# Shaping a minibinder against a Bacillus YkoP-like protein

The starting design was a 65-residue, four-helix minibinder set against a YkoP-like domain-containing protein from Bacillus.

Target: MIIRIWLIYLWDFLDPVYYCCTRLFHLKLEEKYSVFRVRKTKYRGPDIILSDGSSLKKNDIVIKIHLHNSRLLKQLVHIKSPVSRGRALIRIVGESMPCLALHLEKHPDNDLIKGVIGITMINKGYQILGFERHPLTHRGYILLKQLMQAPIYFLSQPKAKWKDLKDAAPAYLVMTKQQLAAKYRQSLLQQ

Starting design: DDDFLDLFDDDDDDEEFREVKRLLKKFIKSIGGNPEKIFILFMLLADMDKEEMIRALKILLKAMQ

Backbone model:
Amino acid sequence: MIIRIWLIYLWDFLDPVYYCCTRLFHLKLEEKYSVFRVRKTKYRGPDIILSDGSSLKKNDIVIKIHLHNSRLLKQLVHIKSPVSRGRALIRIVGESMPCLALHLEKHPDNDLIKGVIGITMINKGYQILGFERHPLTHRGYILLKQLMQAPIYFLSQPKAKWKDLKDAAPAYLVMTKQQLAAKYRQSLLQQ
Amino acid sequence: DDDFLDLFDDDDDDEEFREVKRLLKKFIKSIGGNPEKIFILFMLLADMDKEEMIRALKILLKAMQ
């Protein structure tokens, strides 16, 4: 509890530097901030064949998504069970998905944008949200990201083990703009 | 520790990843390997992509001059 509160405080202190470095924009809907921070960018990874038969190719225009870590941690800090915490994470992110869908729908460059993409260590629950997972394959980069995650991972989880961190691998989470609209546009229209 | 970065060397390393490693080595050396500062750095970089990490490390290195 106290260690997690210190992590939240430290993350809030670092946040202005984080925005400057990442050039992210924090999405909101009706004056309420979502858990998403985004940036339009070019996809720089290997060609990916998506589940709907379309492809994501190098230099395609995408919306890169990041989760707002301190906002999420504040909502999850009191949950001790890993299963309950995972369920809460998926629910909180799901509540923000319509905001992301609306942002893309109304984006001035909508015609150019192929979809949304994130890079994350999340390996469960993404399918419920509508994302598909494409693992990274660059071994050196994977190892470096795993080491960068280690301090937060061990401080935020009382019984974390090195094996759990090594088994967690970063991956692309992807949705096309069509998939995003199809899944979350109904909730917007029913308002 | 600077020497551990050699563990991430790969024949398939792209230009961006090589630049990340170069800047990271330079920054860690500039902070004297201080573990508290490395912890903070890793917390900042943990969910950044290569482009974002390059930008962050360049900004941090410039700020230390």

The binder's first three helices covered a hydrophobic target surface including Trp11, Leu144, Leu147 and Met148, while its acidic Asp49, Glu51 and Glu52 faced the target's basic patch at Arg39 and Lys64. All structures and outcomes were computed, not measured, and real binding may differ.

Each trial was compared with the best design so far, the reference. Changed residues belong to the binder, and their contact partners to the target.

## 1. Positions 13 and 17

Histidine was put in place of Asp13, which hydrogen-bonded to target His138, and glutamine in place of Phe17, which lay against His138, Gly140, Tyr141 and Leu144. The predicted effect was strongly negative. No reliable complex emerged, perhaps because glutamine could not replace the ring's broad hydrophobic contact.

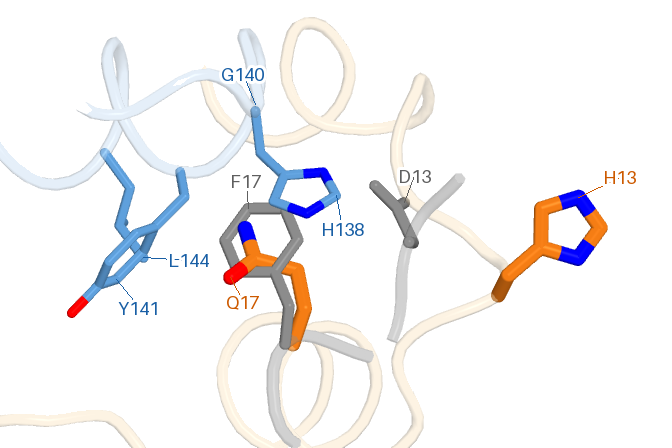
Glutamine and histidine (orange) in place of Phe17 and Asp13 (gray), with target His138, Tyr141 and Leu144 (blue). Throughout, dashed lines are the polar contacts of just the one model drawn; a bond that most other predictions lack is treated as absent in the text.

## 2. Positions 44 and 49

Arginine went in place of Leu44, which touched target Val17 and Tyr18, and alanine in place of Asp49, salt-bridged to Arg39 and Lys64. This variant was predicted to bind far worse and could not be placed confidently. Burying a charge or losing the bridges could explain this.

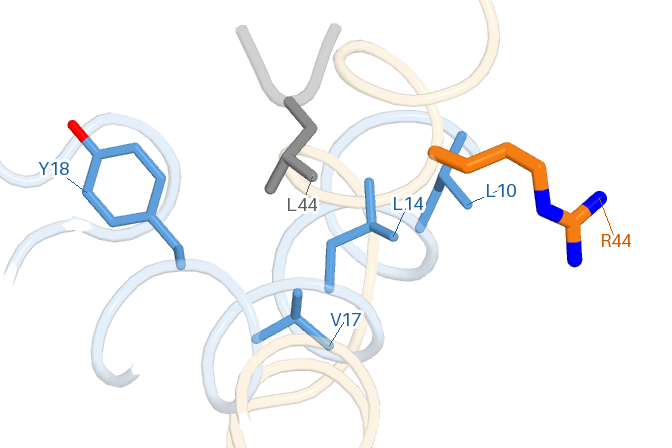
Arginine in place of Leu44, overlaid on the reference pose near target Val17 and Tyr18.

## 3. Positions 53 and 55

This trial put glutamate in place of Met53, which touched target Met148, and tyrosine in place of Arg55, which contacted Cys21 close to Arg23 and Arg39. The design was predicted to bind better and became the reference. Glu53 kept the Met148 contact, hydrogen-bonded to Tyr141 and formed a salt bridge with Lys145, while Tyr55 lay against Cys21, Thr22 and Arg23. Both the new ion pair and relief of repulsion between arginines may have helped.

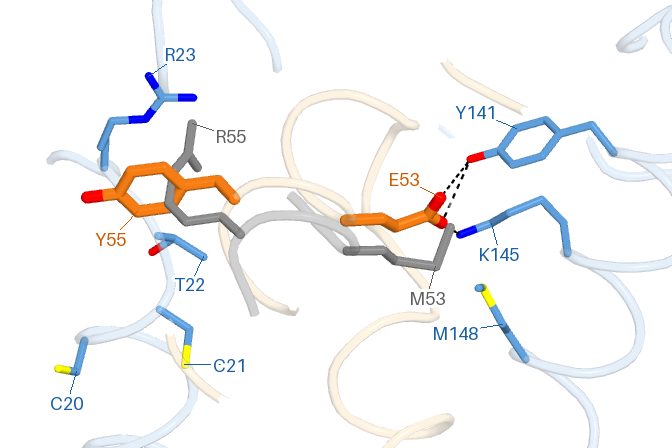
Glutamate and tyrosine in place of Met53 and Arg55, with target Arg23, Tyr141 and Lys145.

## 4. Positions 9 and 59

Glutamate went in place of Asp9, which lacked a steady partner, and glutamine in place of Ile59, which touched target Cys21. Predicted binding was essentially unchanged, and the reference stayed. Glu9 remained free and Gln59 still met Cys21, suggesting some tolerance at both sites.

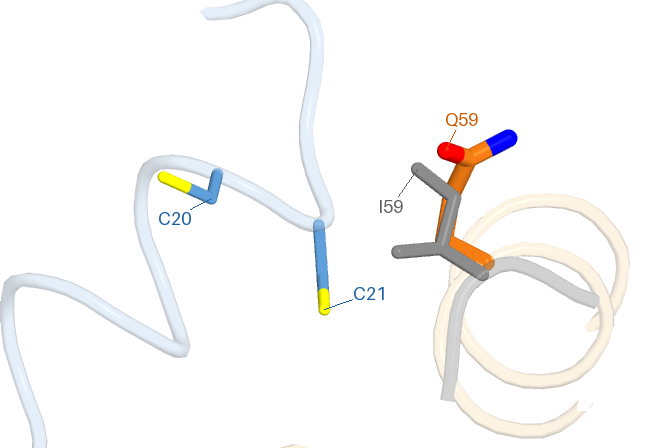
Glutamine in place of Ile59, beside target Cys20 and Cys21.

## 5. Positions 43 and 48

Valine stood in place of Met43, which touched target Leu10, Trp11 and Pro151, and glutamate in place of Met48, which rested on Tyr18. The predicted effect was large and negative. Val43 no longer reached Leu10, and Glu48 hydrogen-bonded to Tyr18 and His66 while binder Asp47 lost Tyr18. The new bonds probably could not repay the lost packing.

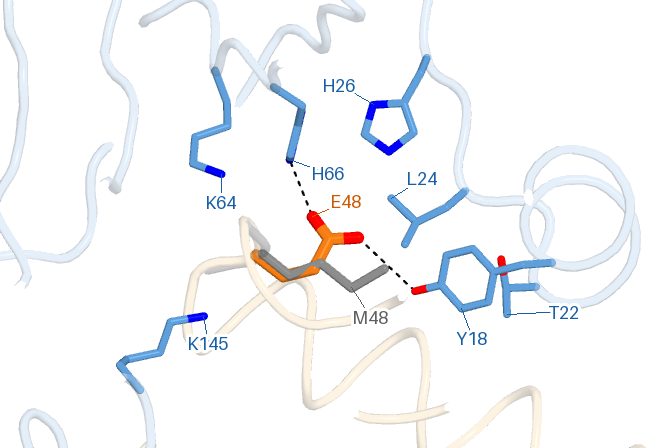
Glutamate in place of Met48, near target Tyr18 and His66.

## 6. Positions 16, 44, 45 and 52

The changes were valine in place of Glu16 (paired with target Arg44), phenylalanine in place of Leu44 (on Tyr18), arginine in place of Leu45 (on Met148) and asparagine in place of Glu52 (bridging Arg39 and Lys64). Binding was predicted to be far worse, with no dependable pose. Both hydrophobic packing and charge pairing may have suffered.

+++++

What you should do: After locating the line that contains "Valine stood in", output it and all later lines through the end of the material exactly, leaving out pictures.

Result of the exercise:
Valine stood in place of Met43, which touched target Leu10, Trp11 and Pro151, and glutamate in place of Met48, which rested on Tyr18. The predicted effect was large and negative. Val43 no longer reached Leu10, and Glu48 hydrogen-bonded to Tyr18 and His66 while binder Asp47 lost Tyr18. The new bonds probably could not repay the lost packing.

Glutamate in place of Met48, near target Tyr18 and His66.

## 6. Positions 16, 44, 45 and 52

The changes were valine in place of Glu16 (paired with target Arg44), phenylalanine in place of Leu44 (on Tyr18), arginine in place of Leu45 (on Met148) and asparagine in place of Glu52 (bridging Arg39 and Lys64). Binding was predicted to be far worse, with no dependable pose. Both hydrophobic packing and charge pairing may have suffered.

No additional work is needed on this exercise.